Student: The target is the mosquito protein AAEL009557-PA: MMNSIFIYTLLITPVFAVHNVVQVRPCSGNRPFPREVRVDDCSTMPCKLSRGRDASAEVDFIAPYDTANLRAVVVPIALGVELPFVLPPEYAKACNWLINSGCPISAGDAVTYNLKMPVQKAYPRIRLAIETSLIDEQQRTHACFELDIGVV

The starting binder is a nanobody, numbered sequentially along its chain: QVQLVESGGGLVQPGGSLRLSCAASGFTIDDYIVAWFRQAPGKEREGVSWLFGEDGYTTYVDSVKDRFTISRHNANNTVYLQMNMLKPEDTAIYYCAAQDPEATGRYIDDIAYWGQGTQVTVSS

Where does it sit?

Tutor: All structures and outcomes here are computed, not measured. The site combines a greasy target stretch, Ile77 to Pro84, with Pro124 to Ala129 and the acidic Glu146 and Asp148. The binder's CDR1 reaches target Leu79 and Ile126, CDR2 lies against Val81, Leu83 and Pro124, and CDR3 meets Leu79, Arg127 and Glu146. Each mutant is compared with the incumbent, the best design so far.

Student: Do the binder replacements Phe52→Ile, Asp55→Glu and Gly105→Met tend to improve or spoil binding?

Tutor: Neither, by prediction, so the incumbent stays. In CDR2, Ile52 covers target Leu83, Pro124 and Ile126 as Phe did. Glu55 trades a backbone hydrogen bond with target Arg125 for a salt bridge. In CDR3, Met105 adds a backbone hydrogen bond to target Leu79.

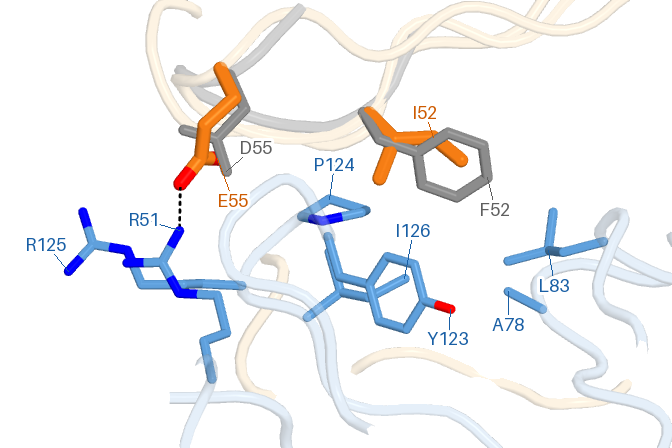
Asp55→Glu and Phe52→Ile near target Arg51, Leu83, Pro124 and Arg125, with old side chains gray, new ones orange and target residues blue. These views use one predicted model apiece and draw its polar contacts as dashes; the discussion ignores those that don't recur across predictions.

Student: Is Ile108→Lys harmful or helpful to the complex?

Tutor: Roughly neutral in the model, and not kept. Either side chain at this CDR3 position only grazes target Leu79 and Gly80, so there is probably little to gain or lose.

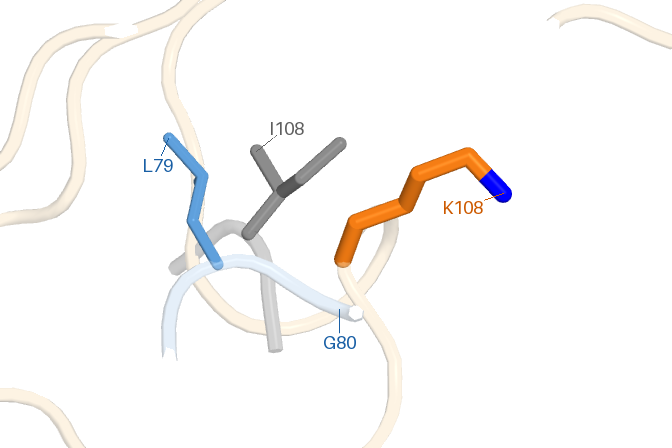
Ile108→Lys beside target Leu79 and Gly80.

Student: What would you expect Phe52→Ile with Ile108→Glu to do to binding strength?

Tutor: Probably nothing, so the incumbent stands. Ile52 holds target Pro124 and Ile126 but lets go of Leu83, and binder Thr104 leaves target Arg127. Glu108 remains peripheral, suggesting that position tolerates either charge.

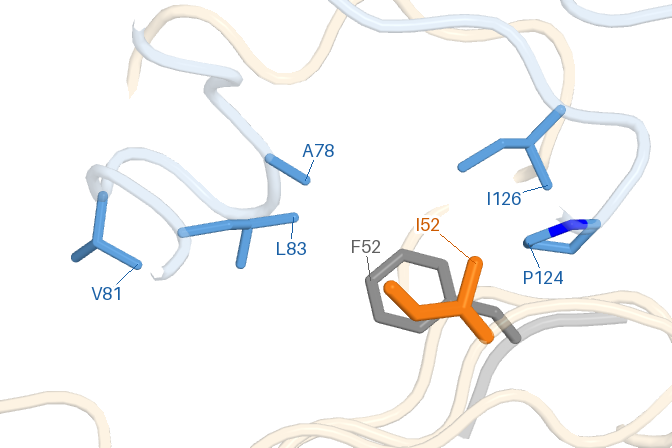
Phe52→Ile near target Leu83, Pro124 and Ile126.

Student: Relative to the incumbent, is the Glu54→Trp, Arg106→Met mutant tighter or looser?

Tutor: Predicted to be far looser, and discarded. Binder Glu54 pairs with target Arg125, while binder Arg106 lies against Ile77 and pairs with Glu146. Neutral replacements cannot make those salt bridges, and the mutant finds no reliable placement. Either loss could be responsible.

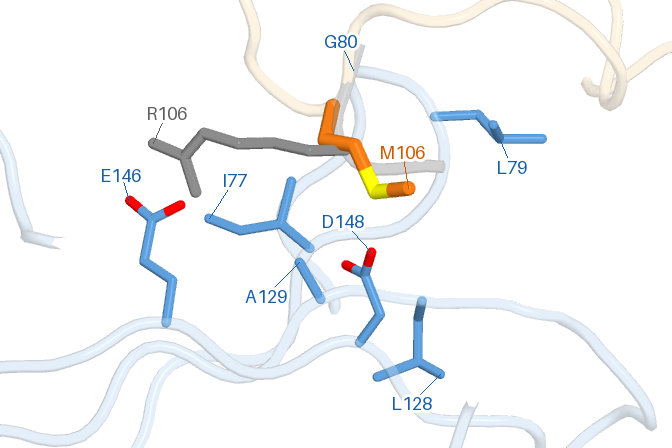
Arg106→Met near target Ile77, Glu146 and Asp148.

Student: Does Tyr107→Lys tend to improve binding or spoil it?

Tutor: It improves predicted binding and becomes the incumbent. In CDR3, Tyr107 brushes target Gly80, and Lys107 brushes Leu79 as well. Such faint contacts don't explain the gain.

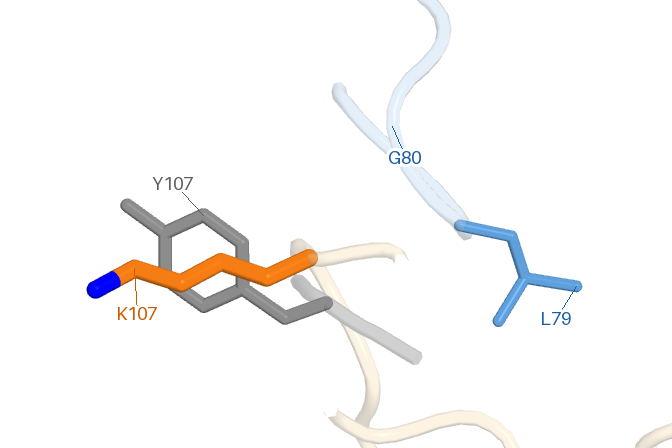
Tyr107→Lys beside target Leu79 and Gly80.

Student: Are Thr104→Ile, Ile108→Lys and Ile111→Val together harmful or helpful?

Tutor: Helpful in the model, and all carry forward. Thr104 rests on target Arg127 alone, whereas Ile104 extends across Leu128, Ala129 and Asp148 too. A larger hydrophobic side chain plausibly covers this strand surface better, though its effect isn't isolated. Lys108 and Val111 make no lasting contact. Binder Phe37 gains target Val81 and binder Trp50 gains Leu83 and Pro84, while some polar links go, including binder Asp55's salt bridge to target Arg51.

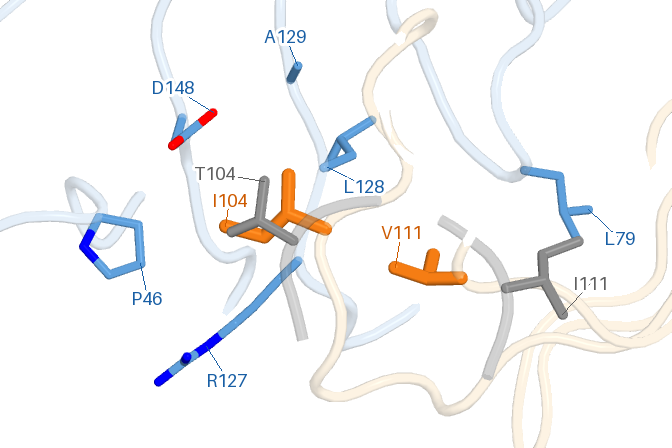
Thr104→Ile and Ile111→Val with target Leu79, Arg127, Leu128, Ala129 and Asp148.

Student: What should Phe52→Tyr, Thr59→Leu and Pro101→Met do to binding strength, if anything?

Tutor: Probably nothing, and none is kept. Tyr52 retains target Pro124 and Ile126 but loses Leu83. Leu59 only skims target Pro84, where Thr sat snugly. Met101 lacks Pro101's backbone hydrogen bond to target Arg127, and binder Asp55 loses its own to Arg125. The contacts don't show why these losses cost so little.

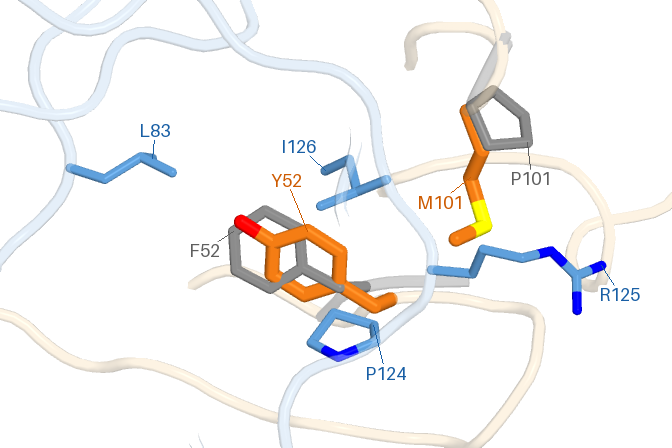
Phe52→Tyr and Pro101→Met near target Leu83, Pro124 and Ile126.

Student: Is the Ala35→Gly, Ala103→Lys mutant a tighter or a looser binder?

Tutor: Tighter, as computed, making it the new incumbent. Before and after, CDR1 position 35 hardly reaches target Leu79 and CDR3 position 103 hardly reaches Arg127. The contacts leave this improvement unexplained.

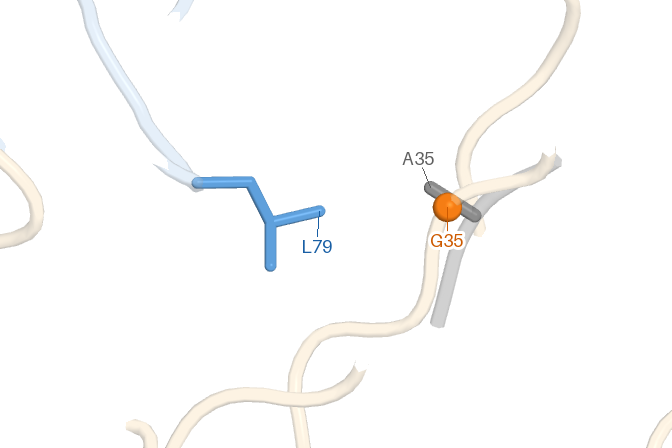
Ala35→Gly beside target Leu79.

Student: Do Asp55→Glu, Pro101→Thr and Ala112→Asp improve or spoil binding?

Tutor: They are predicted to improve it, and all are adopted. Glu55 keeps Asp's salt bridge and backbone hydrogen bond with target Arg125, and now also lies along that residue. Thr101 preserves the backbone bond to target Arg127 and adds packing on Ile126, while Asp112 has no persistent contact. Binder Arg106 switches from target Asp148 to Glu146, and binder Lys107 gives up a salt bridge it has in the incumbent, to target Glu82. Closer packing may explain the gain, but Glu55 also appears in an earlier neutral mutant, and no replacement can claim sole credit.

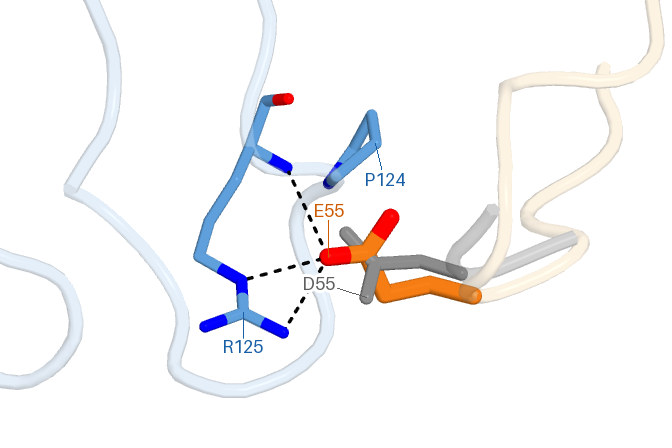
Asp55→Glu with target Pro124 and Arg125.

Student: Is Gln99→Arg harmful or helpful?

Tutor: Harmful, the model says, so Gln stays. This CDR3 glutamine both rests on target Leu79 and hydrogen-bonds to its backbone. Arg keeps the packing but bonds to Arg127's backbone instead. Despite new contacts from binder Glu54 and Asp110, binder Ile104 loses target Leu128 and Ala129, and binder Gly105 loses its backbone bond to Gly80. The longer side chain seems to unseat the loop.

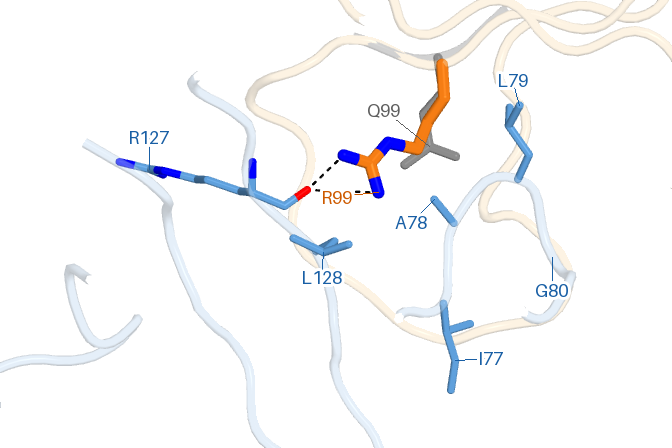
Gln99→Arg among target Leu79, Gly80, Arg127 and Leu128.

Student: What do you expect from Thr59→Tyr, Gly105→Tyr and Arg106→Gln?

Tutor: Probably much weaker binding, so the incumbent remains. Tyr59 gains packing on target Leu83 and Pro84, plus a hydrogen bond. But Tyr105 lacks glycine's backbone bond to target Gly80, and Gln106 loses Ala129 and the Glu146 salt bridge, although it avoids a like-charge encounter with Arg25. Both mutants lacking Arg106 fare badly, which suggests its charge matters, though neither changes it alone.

---

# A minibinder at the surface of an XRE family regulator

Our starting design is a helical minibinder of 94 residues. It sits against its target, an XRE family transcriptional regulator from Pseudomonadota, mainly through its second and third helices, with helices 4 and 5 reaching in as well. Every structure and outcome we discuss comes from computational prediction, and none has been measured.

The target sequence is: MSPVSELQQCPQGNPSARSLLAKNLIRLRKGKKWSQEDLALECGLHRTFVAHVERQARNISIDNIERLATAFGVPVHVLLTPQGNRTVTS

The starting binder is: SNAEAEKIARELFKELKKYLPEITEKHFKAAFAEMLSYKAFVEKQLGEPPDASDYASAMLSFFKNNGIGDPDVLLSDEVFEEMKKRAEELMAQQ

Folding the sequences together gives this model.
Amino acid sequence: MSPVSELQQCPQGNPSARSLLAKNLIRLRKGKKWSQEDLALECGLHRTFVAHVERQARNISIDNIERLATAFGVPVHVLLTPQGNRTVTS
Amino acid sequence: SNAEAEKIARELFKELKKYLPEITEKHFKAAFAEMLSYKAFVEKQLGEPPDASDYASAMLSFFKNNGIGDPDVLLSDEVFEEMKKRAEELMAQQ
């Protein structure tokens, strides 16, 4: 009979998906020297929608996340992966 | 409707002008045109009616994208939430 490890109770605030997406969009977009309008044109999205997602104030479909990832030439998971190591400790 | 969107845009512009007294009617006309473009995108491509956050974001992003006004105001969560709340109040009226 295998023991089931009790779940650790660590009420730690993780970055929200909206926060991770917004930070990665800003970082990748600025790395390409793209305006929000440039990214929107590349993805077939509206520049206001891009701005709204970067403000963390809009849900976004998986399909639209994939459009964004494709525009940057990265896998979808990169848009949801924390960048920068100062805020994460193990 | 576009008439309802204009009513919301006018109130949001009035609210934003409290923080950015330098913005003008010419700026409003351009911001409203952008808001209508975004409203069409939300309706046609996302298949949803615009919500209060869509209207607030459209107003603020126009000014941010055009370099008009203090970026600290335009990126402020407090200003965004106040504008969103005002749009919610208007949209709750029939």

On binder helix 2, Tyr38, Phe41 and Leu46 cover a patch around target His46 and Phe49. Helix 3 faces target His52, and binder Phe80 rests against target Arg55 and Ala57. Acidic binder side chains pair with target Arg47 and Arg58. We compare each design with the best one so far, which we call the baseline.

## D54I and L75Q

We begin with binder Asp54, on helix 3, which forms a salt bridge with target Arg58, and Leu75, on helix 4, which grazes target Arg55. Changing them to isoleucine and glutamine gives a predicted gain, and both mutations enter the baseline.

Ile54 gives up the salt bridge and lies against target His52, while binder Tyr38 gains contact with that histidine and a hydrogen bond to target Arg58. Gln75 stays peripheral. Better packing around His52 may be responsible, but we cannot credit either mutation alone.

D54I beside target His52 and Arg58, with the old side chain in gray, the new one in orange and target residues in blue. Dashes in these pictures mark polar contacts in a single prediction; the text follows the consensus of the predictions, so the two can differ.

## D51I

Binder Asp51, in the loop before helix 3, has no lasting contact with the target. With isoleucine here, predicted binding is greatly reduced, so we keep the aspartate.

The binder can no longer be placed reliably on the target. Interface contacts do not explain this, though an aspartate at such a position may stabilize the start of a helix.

Required work: For every line in the entries above that contains "near", add one to a count, and give that number by itself.

Task result: 4